Each line in the material below, starting at the one with "Now the same" and ending at the one with "We return to", is to be reproduced exactly; no picture is to be copied.

******************************

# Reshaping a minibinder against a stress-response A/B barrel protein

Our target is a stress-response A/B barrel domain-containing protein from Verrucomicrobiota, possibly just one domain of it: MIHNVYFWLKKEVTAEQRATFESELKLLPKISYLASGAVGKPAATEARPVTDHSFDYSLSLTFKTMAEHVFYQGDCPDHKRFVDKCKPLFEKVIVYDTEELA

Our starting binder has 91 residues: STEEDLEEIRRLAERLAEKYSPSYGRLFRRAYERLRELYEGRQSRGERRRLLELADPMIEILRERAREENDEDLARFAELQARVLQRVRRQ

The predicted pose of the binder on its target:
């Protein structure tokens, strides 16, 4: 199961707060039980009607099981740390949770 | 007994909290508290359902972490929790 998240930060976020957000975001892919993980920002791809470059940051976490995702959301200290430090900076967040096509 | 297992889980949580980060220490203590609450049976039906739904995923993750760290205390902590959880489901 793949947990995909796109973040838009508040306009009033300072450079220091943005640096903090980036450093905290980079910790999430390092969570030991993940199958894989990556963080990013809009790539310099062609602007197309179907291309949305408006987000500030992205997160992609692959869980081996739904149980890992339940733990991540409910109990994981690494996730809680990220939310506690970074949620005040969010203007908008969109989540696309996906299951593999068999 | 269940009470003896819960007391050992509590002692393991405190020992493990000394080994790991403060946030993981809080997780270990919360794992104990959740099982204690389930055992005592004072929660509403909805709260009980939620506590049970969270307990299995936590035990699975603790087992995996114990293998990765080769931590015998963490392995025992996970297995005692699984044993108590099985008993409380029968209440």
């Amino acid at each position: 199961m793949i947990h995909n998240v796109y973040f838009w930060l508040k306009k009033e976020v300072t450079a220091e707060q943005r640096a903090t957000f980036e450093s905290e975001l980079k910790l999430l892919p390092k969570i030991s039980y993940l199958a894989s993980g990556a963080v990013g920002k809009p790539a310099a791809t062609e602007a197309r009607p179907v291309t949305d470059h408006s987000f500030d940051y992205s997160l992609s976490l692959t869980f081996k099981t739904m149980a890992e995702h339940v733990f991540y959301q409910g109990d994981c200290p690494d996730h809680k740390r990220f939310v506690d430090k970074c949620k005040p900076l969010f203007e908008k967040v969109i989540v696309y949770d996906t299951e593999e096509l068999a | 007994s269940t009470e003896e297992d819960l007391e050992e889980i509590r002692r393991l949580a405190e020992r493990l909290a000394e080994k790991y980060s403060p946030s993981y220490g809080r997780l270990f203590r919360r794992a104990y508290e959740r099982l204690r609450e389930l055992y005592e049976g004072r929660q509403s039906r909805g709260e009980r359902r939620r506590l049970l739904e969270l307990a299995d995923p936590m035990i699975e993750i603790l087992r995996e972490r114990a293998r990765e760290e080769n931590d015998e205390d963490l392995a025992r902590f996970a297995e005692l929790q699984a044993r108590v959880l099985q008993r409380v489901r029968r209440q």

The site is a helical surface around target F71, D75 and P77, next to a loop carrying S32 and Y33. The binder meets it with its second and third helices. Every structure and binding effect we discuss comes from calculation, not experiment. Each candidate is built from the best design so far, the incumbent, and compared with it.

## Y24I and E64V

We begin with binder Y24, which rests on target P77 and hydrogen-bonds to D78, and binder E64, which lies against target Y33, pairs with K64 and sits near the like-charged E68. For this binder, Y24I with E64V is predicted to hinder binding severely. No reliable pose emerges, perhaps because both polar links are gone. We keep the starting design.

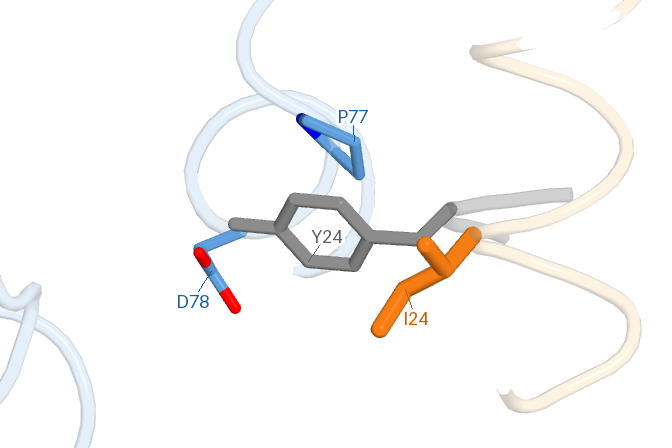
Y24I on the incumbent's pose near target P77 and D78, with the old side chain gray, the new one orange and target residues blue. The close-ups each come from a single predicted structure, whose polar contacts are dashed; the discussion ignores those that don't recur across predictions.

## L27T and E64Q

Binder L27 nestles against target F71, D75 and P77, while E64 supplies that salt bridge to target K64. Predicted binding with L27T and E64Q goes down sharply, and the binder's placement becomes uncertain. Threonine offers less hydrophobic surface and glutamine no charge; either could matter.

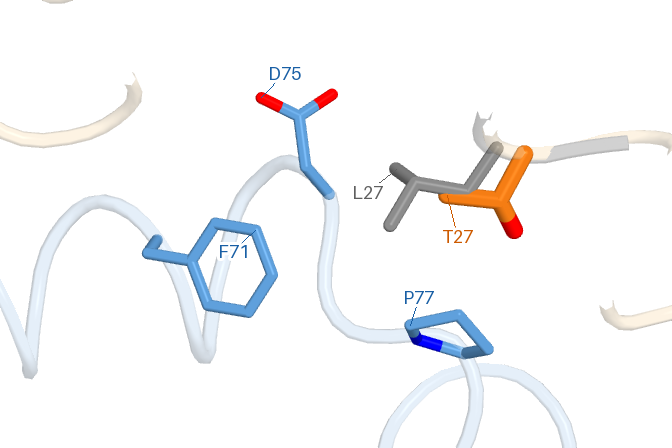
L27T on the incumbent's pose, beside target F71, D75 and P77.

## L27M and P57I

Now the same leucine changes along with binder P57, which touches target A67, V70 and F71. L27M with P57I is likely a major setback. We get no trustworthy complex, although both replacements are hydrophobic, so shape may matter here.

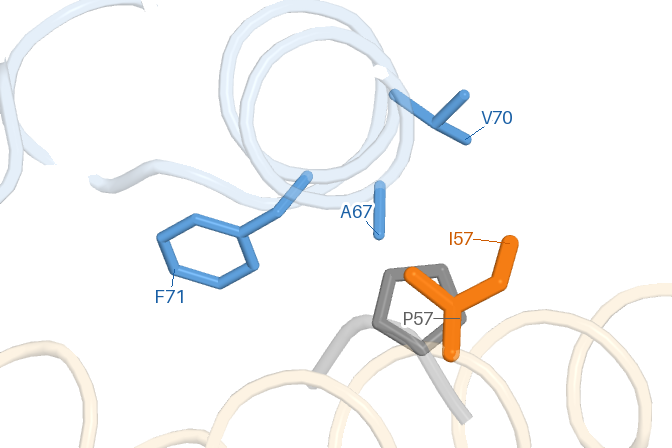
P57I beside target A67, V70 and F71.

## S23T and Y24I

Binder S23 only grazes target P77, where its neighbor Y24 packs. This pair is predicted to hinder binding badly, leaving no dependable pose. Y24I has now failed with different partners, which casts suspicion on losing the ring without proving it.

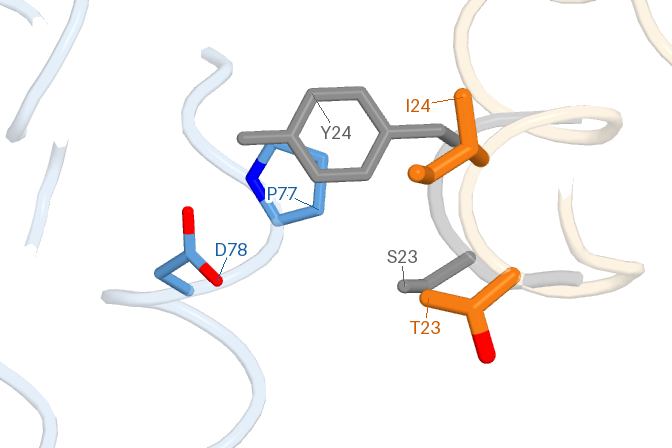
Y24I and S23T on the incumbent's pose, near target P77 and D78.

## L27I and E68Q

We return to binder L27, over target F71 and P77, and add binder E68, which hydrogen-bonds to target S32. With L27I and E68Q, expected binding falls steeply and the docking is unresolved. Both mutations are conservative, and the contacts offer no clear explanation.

******************************

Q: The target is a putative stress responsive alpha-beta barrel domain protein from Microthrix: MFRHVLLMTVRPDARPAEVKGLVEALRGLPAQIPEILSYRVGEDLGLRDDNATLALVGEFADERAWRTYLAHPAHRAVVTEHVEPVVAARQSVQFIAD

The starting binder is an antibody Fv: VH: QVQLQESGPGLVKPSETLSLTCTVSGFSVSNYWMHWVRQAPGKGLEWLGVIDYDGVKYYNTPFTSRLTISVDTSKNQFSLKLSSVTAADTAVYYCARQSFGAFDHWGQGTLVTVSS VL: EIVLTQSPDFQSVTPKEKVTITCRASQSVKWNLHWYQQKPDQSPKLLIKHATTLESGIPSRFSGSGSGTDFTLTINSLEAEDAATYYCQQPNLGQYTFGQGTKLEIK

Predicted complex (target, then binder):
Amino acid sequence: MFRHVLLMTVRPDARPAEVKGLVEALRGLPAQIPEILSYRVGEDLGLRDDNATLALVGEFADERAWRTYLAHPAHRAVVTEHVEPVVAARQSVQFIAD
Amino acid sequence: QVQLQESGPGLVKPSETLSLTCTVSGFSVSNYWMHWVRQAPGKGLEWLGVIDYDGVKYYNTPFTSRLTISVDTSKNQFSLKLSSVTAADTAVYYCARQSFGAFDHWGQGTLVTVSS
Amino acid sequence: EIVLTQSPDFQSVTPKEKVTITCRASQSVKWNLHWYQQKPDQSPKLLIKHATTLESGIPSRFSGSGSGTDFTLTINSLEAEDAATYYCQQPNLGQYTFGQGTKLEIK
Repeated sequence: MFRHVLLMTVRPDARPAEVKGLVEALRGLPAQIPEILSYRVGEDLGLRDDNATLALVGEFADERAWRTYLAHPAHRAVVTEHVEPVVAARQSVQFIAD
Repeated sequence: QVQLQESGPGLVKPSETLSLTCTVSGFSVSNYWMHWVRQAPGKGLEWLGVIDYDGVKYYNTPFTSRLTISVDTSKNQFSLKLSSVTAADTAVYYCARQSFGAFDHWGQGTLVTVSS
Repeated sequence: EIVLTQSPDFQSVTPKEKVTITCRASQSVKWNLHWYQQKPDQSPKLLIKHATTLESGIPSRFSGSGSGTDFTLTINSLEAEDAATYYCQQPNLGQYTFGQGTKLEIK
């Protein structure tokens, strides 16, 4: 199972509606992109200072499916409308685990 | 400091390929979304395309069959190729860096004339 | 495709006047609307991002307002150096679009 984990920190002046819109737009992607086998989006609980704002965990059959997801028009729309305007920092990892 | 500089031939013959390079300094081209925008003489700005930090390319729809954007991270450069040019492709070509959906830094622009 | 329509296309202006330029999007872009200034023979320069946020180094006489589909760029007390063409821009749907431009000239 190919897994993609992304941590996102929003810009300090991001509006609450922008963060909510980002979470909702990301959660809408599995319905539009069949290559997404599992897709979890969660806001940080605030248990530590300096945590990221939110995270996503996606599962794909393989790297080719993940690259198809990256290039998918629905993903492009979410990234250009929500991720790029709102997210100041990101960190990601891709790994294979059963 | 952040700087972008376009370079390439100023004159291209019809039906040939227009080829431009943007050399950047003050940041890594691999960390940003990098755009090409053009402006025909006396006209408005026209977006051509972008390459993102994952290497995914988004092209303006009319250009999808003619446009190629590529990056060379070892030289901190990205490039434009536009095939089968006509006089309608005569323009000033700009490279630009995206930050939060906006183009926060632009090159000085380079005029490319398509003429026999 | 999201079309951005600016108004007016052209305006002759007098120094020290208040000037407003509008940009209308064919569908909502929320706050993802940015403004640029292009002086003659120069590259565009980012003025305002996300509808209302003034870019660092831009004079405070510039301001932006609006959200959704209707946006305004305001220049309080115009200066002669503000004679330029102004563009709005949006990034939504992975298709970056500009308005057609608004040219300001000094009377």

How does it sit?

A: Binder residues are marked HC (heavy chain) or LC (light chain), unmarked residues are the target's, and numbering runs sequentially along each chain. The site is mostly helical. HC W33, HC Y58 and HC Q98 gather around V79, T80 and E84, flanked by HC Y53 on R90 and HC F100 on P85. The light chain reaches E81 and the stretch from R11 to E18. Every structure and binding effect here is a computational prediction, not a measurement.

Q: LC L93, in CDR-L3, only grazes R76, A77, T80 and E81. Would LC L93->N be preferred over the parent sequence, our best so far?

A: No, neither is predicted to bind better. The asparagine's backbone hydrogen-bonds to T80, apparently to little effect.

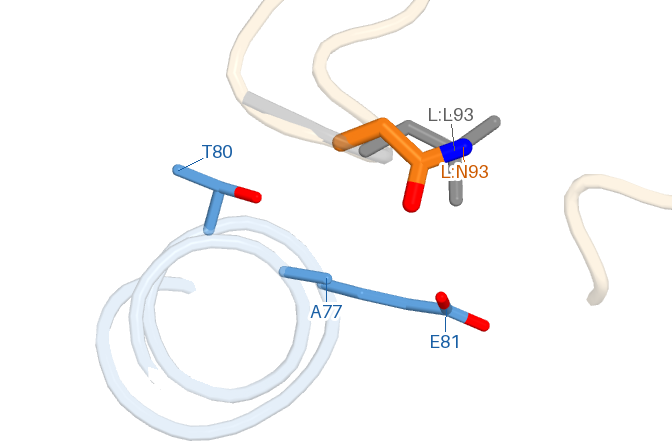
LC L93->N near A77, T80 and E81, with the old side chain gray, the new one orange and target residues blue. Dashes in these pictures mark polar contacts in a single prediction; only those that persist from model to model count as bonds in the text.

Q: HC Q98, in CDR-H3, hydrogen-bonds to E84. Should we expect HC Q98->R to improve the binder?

******************************

*Answer area:*
Now the same leucine changes along with binder P57, which touches target A67, V70 and F71. L27M with P57I is likely a major setback. We get no trustworthy complex, although both replacements are hydrophobic, so shape may matter here.

P57I beside target A67, V70 and F71.

## S23T and Y24I

Binder S23 only grazes target P77, where its neighbor Y24 packs. This pair is predicted to hinder binding badly, leaving no dependable pose. Y24I has now failed with different partners, which casts suspicion on losing the ring without proving it.

Y24I and S23T on the incumbent's pose, near target P77 and D78.

## L27I and E68Q

We return to binder L27, over target F71 and P77, and add binder E68, which hydrogen-bonds to target S32. With L27I and E68Q, expected binding falls steeply and the docking is unresolved. Both mutations are conservative, and the contacts offer no clear explanation.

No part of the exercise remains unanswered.